Further randomised clinical trials at low risk of random errors or systematic errors are necessary to assess the long-term survival and other benefits of various treatment options in these patients.
Considering the lack of clinical benefit, there is currently no evidence to recommend or refute antiviral treatment for recurrent liver graft infection with hepatitis C virus. Further randomised clinical trials with low risk of bias and low risk of random errors with adequate duration of follow-up are necessary.
Antiviral therapy for recurrent hepatitis C infection after liver transplantation is controversial due to unresolved balance between benefits and harms.
To compare the therapeutic benefits and harms of different antiviral regimens in patients with hepatitis C re-infected grafts after liver transplantation.
We searched the Cochrane Central Register of Controlled Trials (CENTRAL; Issue 1, 2013), MEDLINE, EMBASE, and Science Citation Index Expanded to February 2013.
We considered only randomised clinical trials (irrespective of language, blinding, or publication status) comparing various antiviral therapies (alone or in combination) in the treatment of hepatitis C virus recurrence in liver transplantation for the review.
Two authors collected the data independently. We calculated the risk ratio (RR) or mean difference (MD) with 95% confidence intervals (CI) using the fixed-effect and the random-effects models based on available case-analysis. In the presence of only trials for a dichotomous outcome, we performed the Fisher's exact test.

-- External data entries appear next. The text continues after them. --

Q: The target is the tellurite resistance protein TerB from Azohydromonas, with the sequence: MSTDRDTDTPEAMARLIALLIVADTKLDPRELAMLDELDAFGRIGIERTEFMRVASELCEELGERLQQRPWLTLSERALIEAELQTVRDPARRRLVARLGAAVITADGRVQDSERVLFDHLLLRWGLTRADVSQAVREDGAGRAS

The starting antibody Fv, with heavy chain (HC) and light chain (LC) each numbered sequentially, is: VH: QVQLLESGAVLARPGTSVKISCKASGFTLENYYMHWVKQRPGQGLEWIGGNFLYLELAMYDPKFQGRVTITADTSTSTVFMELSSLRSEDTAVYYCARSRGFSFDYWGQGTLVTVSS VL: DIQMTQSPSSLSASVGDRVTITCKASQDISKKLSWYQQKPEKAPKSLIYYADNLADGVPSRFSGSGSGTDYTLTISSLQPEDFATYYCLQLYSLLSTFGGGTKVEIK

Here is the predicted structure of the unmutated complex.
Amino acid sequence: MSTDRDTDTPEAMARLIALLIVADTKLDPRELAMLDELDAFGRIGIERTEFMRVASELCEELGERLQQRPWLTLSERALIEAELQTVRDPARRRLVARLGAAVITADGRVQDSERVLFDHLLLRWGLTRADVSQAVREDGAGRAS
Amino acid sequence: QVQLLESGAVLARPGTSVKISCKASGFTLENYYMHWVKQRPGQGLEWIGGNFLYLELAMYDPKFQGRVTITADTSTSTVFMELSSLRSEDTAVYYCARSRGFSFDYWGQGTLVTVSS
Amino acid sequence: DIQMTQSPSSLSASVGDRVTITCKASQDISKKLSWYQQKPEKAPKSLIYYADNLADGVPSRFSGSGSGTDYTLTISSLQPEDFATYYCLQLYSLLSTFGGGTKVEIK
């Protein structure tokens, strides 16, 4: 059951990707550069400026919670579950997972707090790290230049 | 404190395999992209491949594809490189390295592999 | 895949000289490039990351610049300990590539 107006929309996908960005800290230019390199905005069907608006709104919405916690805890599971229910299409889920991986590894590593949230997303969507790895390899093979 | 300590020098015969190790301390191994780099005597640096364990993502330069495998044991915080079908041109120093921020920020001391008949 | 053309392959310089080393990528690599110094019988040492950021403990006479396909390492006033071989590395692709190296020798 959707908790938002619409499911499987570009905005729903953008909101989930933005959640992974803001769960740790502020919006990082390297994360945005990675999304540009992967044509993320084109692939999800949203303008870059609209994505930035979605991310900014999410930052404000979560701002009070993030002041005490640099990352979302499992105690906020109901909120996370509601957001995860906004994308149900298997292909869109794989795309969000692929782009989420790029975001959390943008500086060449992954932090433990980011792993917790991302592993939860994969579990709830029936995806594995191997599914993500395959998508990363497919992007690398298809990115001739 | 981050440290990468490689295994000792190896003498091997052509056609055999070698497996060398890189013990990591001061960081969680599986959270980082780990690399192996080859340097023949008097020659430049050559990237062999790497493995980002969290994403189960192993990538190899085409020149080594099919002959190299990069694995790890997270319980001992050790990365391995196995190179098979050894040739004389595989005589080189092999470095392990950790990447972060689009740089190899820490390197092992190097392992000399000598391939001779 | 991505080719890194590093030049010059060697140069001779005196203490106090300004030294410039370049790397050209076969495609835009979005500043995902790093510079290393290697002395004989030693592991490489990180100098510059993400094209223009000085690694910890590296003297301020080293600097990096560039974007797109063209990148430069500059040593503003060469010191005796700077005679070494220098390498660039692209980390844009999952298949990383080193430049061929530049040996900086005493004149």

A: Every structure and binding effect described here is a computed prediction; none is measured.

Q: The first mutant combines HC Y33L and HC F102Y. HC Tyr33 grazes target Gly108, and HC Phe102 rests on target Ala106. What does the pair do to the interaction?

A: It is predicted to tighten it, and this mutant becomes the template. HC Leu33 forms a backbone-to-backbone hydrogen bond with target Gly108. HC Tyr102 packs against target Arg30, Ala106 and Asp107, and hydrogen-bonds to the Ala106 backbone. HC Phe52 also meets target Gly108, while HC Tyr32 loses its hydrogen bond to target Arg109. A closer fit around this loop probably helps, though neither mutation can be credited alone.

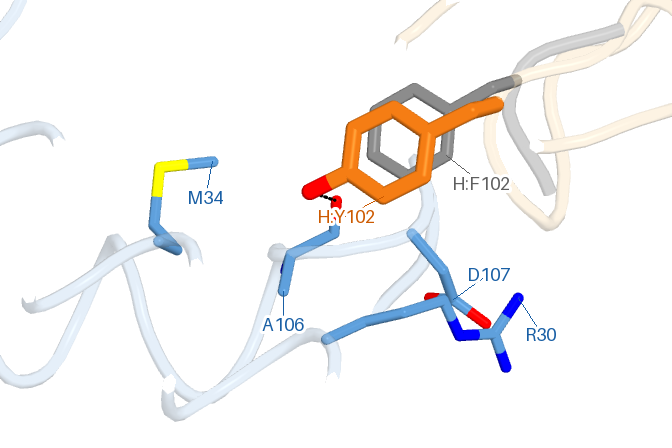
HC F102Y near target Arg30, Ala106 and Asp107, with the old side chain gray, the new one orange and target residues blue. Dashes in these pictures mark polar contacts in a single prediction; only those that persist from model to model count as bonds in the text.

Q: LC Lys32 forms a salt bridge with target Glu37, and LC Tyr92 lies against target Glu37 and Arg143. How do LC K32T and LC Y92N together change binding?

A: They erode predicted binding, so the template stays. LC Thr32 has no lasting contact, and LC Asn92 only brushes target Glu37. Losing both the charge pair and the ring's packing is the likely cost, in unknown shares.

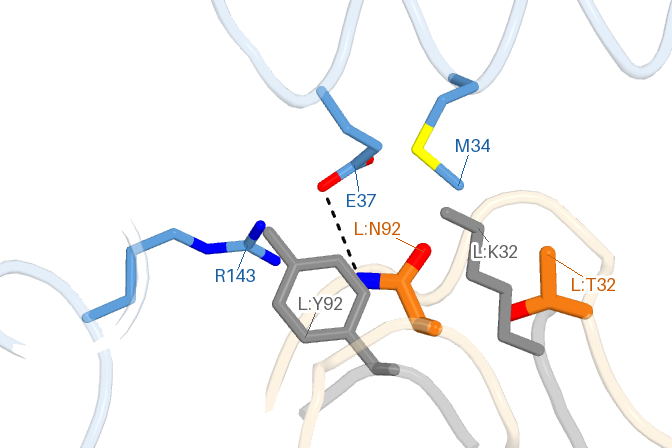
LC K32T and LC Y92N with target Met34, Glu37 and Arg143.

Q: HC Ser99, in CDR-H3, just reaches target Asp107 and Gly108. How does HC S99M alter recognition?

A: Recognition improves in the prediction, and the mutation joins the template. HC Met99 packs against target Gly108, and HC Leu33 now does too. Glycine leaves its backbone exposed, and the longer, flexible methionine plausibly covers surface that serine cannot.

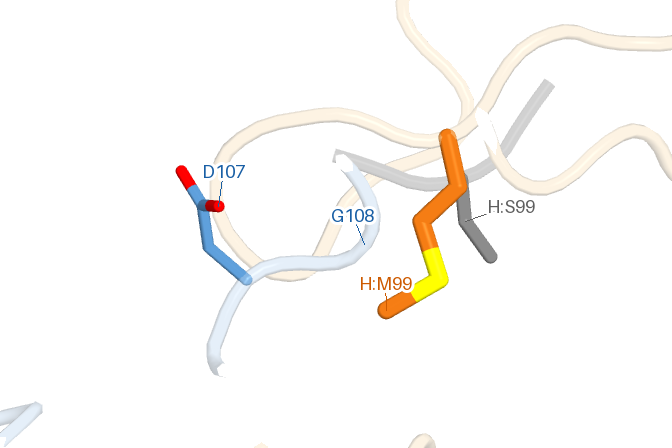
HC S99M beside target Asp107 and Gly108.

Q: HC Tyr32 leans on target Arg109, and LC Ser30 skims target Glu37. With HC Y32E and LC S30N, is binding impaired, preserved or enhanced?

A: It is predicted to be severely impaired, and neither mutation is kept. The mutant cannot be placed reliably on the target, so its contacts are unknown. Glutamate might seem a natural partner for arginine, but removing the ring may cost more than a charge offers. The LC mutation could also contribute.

Overall, 17 trials with 736 patients met the inclusion criteria for this review. All trials had high risk of bias. Five hundred and one patients randomised in 11 trials provided information for various comparisons in this systematic review after excluding post-randomisation drop-outs and patients from trials that did not report any of the outcomes of interest for this review. The comparisons for which outcomes were available included pegylated (peg) interferon versus control; peg interferon plus ribavirin versus control; ribavirin plus peg interferon versus peg interferon; peg interferon (1.5 μg/kg/week) plus ribavirin versus peg interferon (0.5 μg/kg/week) plus ribavirin; amantadine plus peg interferon plus ribavirin versus peg interferon plus ribavirin; interferon versus control; interferon plus ribavirin versus control; ribavirin versus interferon; and ribavirin versus placebo. Long-term follow-up was not available in these trials. There were no significant differences in mortality, retransplantation, graft rejections requiring retransplantation or medical treatment, or fibrosis worsening between the groups in any of the comparisons in which these outcomes were reported. Quality of life and liver decompensation were not reported in any of the trials. There was a significantly higher proportion of participants who developed serious adverse events in the ribavirin plus peg interferon combination therapy group than in the peg interferon monotherapy group (1 trial; 56 participants; 17/28 (60.7%) in the intervention group versus 5/28 (17.9%) in the control group; RR 3.40; 95% CI 1.46 to 7.94). There was no significant difference in proportion of participants who developed serious adverse events or in the number of serious adverse events between the intervention and control groups in the other comparisons that reported serious adverse events.